The Synodicon Vetus, also called Libellus Synodicus, is an anonymous, pseudo-historical book about early Christianity, written in the 9th century AD but largely based on earlier Greek sources. It contains information on synods and ecumenical councils from the first century up through the year 887.

==Contents==
Each chapter records the history of one single ecumenical council, and contains information digested from earlier sources such as the Historia Ecclesiastica of Eusebius, and the work of the same name by Socrates of Constantinople. There are also myriad very specific details that do not appear in any other historical work - such as the number of bishops who attended any given council - that some scholars have suggested are inventions of the author's imagination rather than fact. Likewise, it has been suggested that some synods or councils recorded in the Synodicon Vetus did not even happen.
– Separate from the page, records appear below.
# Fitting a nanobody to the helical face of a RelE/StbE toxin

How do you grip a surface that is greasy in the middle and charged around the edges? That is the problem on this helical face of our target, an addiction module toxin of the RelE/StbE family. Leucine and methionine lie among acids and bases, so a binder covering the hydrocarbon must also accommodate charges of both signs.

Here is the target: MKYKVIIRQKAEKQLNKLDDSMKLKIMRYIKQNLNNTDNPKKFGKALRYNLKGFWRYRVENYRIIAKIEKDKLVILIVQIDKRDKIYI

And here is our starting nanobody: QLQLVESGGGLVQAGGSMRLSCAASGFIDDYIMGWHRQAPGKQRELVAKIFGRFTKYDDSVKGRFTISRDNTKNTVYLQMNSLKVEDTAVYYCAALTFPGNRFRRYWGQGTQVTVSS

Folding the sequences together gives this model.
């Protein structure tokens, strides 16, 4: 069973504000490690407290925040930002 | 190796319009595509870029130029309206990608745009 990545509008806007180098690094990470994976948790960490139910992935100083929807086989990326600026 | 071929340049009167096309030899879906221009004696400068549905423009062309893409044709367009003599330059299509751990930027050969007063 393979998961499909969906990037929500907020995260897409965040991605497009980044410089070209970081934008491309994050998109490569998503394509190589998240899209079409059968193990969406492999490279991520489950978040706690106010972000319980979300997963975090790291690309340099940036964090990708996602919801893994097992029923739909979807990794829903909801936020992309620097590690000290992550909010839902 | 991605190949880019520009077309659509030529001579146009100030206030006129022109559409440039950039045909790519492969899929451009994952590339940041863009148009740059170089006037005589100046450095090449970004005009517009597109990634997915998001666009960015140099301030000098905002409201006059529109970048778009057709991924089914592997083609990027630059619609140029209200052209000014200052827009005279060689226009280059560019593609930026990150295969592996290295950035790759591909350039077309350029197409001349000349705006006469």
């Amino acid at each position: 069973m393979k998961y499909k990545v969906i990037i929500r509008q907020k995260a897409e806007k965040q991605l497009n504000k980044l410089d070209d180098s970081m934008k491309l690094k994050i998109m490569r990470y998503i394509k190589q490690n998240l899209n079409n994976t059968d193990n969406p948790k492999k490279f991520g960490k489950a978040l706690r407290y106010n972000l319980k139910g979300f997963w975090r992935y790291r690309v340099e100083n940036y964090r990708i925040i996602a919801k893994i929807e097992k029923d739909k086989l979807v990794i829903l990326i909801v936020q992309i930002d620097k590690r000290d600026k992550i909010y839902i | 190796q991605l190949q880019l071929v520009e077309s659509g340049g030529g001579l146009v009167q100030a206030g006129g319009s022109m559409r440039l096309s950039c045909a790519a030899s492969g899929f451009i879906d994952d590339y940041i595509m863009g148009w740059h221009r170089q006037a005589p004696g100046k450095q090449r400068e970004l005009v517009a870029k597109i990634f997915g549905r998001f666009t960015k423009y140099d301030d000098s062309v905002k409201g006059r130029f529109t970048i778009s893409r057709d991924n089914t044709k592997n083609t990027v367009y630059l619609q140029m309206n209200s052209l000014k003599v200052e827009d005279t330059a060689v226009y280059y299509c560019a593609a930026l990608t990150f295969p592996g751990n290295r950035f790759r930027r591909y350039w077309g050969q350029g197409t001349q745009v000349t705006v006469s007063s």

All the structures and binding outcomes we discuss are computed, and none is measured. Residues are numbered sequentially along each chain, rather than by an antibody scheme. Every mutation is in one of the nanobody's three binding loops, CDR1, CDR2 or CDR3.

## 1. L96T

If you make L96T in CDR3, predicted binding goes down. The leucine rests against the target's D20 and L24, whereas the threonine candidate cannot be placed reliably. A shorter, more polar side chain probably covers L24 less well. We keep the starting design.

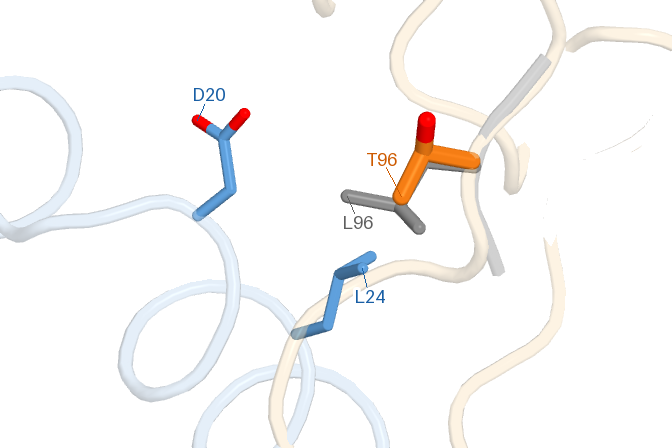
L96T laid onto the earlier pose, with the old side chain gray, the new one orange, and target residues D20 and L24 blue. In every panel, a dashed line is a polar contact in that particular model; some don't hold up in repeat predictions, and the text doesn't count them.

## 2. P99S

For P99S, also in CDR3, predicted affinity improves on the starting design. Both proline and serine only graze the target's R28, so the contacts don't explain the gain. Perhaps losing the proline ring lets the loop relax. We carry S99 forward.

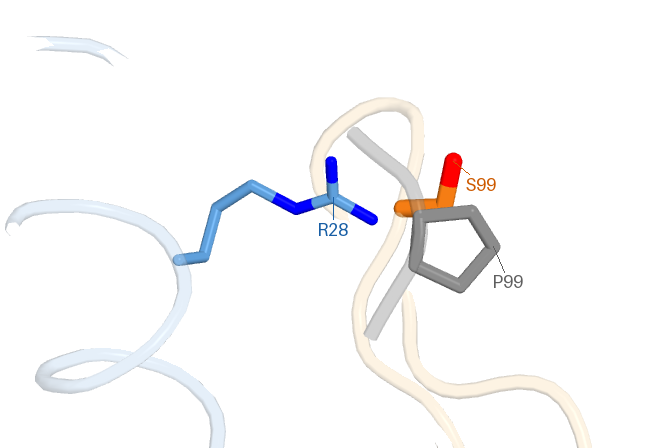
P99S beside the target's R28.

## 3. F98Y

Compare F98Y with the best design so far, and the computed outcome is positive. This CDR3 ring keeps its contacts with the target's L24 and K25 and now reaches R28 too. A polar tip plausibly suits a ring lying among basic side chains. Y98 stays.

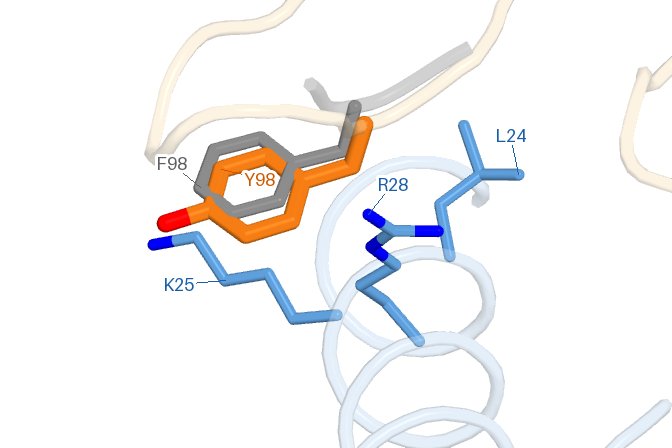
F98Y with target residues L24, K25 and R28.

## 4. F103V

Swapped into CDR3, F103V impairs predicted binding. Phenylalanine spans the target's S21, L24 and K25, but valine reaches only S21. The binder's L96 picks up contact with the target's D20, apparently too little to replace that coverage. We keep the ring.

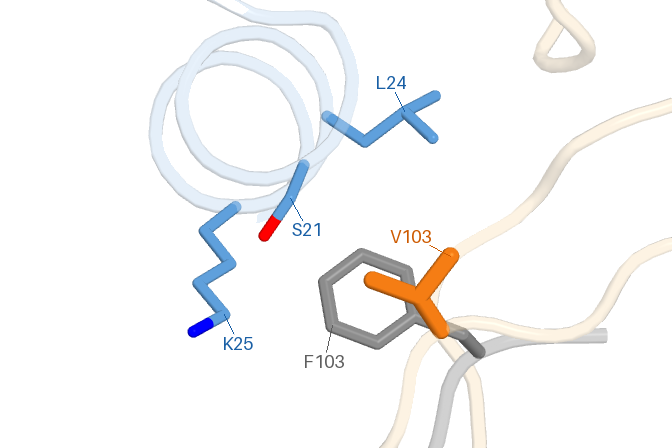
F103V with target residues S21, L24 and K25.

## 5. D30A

The Synodicon Vetus is also the earliest source that asserts the canonical books of the Bible were decided at the First Council of Nicaea. French Enlightenment writer Voltaire popularized the idea in the 18th century, and Christian radical Robert Taylor revived it in the 19th, but all instances of this assertion seem to trace back to the Synodicon Vetus, which relates:
The canonical and apocryphal books it distinguished in the following manner: in the house of God the books were placed down by the holy altar; then the council asked the Lord in prayer that the inspired works be found on top and the spurious on the bottom.
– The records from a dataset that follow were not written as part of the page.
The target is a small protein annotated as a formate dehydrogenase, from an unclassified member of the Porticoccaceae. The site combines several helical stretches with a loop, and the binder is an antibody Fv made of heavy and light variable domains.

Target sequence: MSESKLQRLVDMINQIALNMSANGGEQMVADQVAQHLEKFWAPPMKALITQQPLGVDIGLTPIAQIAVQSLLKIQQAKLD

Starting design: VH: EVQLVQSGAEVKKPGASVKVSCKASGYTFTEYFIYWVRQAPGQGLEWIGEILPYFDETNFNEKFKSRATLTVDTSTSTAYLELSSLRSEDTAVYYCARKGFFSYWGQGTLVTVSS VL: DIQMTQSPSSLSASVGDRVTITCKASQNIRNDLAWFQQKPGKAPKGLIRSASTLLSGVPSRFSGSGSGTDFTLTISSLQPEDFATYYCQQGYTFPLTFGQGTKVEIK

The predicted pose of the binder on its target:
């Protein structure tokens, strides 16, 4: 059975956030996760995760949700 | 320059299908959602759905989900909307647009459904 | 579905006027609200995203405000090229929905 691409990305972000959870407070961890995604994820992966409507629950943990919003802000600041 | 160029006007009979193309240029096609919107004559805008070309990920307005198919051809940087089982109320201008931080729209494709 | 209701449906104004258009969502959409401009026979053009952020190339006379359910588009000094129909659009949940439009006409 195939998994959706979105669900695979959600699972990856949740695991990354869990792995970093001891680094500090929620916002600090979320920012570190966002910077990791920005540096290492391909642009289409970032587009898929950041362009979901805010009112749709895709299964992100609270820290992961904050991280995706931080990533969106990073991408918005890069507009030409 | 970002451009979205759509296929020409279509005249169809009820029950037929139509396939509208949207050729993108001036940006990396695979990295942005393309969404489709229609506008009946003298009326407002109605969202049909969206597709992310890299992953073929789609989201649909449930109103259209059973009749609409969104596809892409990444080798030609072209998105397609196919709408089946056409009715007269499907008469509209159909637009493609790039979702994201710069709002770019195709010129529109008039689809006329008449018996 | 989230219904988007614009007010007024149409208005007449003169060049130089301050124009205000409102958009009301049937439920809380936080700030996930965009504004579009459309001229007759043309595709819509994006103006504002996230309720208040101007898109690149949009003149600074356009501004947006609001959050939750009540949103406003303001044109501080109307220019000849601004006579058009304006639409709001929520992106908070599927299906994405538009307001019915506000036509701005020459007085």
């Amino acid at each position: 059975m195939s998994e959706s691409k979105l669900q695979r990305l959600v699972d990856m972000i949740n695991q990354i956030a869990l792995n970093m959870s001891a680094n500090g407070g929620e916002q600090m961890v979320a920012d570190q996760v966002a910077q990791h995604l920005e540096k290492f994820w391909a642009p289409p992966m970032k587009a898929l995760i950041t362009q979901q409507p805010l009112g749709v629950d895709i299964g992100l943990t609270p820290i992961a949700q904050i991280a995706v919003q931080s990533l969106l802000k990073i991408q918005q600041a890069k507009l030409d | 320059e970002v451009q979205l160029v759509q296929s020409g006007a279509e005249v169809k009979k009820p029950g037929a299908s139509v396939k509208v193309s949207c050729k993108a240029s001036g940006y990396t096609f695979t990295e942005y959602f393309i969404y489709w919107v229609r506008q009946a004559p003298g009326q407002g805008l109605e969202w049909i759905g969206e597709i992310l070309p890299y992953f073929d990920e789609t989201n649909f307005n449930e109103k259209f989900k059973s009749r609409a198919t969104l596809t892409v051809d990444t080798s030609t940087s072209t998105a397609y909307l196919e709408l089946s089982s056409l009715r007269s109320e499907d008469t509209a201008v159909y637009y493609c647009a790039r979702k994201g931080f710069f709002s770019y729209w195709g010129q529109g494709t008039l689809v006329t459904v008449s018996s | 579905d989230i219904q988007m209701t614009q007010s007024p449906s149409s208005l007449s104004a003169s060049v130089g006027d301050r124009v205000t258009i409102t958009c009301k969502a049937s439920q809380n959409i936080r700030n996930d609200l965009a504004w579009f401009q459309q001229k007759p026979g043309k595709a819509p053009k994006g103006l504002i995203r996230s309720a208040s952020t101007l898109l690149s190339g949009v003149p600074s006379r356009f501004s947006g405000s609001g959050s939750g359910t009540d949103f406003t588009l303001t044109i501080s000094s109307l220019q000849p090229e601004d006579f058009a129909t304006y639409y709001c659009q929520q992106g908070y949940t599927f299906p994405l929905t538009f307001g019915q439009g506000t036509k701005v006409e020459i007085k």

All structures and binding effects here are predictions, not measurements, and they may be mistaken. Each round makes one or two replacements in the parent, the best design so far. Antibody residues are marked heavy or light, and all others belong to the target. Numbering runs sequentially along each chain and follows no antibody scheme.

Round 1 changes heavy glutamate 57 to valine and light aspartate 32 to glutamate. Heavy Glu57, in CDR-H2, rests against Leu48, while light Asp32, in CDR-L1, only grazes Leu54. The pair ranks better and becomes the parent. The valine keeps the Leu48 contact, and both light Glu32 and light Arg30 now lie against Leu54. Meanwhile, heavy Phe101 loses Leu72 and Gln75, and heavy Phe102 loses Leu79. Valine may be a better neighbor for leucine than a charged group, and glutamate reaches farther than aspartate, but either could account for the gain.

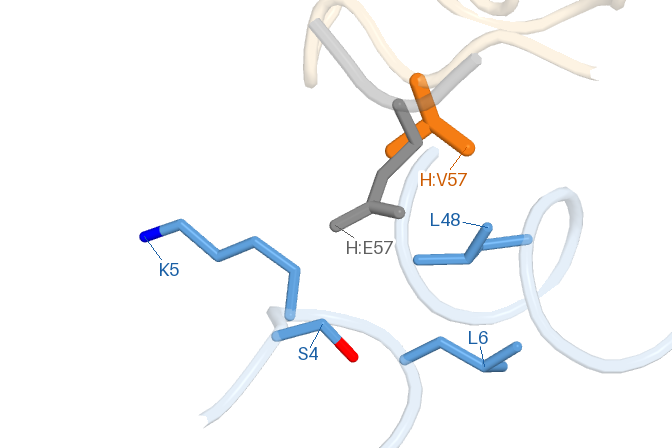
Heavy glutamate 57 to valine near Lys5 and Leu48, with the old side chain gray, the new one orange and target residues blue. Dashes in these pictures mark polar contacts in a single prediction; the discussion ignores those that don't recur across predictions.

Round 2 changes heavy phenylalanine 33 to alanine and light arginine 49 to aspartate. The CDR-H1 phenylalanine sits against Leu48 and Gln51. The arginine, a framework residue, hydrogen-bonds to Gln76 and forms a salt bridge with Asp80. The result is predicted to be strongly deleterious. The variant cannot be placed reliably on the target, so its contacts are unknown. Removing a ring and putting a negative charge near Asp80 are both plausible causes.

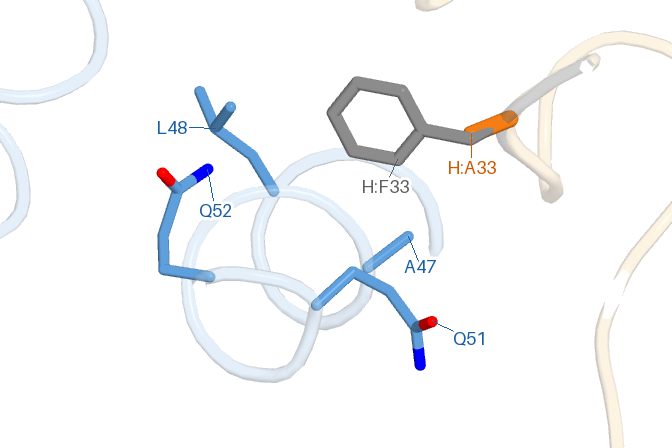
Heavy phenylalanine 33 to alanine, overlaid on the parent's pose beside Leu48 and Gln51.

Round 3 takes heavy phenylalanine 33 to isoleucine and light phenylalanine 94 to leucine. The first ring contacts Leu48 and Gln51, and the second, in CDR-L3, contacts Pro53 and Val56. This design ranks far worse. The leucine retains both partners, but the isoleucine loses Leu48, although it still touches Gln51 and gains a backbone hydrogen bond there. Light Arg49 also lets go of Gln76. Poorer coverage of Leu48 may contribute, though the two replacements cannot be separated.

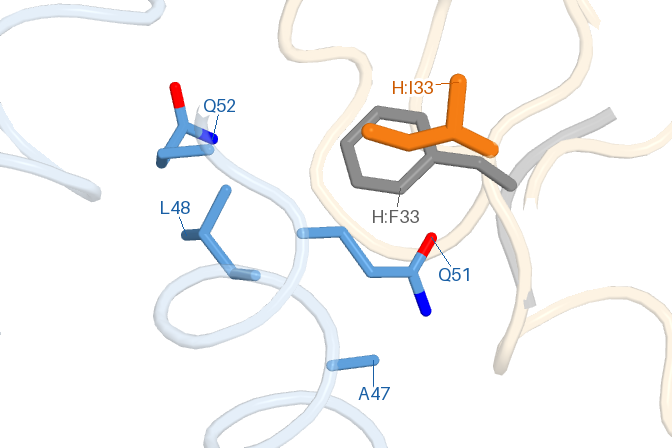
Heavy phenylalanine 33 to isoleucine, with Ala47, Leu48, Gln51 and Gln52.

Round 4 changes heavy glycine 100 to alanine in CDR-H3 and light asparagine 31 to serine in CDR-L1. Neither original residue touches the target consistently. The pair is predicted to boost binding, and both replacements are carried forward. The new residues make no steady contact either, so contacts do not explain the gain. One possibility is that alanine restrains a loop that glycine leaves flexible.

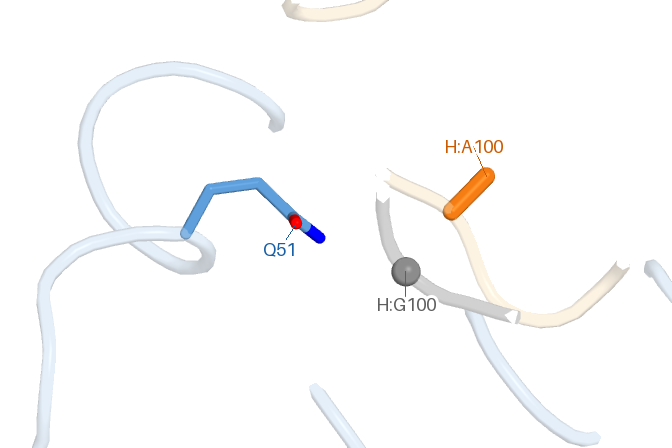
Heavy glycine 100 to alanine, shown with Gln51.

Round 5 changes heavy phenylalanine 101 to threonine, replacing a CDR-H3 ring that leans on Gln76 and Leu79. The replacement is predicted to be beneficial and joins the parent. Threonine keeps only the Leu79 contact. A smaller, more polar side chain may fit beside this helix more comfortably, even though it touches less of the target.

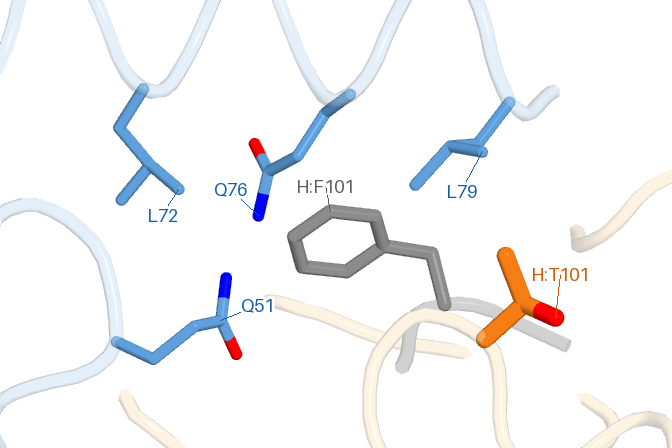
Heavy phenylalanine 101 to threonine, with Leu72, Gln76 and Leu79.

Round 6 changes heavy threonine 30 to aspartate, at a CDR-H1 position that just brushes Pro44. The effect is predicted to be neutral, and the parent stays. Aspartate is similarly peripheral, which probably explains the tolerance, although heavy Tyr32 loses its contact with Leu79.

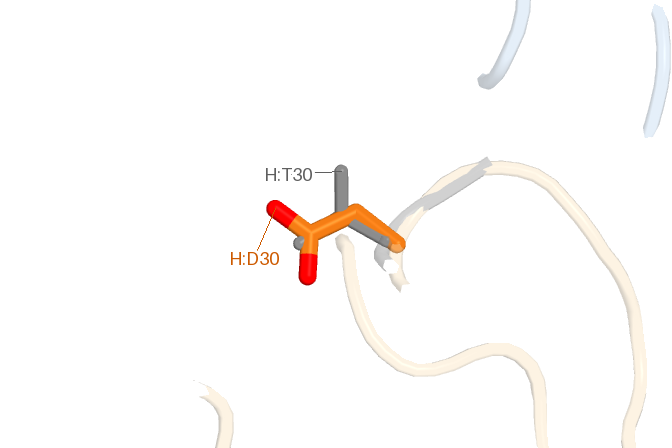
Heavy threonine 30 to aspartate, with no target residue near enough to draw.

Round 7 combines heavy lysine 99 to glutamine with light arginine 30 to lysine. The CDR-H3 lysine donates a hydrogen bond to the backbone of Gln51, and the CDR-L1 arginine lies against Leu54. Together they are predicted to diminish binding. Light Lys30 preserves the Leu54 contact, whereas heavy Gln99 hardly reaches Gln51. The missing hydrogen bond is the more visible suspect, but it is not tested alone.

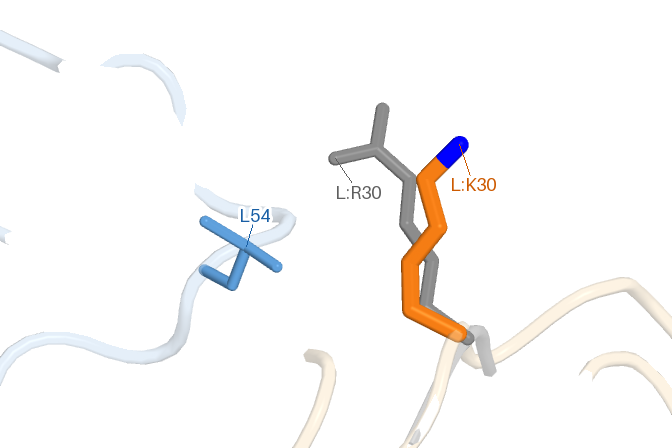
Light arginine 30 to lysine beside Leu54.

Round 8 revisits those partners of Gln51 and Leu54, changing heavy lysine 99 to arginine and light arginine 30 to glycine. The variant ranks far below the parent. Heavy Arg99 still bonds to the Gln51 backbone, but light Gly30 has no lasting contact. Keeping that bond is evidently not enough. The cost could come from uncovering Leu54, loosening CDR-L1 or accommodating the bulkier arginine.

Modern scholars reject this notion and deem the development of the Christian biblical canon nearly complete (with exceptions known as the Antilegomena, written texts whose authenticity or value is disputed) by the time the Muratorian fragment was written.

==History==
The Synodicon Vetus is presumed to have been written soon after its last recorded ecumenical council, at the end of the 9th or beginning of the 10th century, between 887 and 920, but most likely at the end of the 9th century.
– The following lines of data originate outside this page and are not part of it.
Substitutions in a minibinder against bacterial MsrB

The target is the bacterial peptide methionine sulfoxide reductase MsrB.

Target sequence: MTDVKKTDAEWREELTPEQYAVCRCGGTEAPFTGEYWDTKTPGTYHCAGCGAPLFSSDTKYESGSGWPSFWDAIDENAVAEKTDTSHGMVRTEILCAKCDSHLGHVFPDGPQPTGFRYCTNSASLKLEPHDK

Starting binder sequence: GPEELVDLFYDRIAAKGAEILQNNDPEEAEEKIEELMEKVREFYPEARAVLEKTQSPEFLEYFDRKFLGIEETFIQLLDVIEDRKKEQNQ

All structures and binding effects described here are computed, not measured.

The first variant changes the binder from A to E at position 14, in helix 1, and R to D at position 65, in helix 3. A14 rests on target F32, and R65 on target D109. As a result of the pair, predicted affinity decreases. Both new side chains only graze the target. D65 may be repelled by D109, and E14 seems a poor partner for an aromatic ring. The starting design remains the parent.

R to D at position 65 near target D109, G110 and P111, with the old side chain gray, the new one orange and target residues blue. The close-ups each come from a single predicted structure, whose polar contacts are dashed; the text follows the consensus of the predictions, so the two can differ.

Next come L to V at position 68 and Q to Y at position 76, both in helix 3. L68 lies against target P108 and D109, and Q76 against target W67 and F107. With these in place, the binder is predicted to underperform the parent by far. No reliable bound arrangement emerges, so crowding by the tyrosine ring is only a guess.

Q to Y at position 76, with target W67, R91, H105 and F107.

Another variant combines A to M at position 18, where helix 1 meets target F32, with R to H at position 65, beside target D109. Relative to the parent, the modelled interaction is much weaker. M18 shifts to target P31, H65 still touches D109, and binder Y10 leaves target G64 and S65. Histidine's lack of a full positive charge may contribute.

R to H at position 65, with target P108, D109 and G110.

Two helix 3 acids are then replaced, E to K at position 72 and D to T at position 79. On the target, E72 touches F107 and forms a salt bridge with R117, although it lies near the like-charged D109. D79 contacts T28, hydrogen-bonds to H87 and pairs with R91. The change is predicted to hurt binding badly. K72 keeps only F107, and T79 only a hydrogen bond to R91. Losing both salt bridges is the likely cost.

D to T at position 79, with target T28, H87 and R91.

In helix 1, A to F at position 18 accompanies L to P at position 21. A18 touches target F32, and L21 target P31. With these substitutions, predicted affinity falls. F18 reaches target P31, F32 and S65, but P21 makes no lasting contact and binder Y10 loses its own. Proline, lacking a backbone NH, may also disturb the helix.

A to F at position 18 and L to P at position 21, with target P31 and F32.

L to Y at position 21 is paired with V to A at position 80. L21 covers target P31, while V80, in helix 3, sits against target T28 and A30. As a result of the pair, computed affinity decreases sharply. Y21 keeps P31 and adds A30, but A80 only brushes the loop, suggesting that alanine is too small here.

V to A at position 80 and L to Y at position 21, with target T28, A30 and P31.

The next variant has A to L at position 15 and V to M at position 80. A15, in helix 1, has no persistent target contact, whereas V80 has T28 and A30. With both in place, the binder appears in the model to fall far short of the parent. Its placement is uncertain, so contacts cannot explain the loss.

It circulated for centuries in handwritten copies, and was first printed in 1601, produced by theologian Johannes Pappus, who worked from a shortened version he obtained from the prolific scribe and bookseller Andreas Darmarios, who was said to have brought an original manuscript out of the Morea. Darmarios had somewhat of a questionable reputation that has led some scholars to blame him for the introduction of various errors and supposed fabrications to the work.

It is published complete, both in Greek and Latin, in the Bibliotheca Graeca of Johann Albert Fabricius. It is also published entire in the Bibliotheca juris canon veteris of Christophe Justel and Guillaume Voël (using the Latinized names "C. Justellus" and "G. Voellus"), and in the Conciliorum Collectio of Jean Hardouin. Giovanni Domenico Mansi, in his collection "Sacrorum conciliorum nova et amplissima collectio", included this work under the name Libellus Synodicus, but he separated its various parts, distributing them throughout his work under the various councils to which they pertained.

There are two major versions of this work in manuscript form today, named "g" and "b", depending on which branch of the tradition they are from.

==Criticism==
The work holds a dubious reputation among scholars. Some consider it to have important information not recorded elsewhere, while others consider it to be a confused jumble of misinformation. The more charitable critics have called it "mediocre", while others describe it as "inaccurate, unreliable, generally untrustworthy, and teeming with errors". Still others, while acknowledging the factual shortcomings of the text, rate it as being a valuable document of the eastern Christian perspective on western Christianity. The Synodicon Vetus for example ignores western synods that occurred after the year 400 or so, and the popes are spoken of with respect and reverence.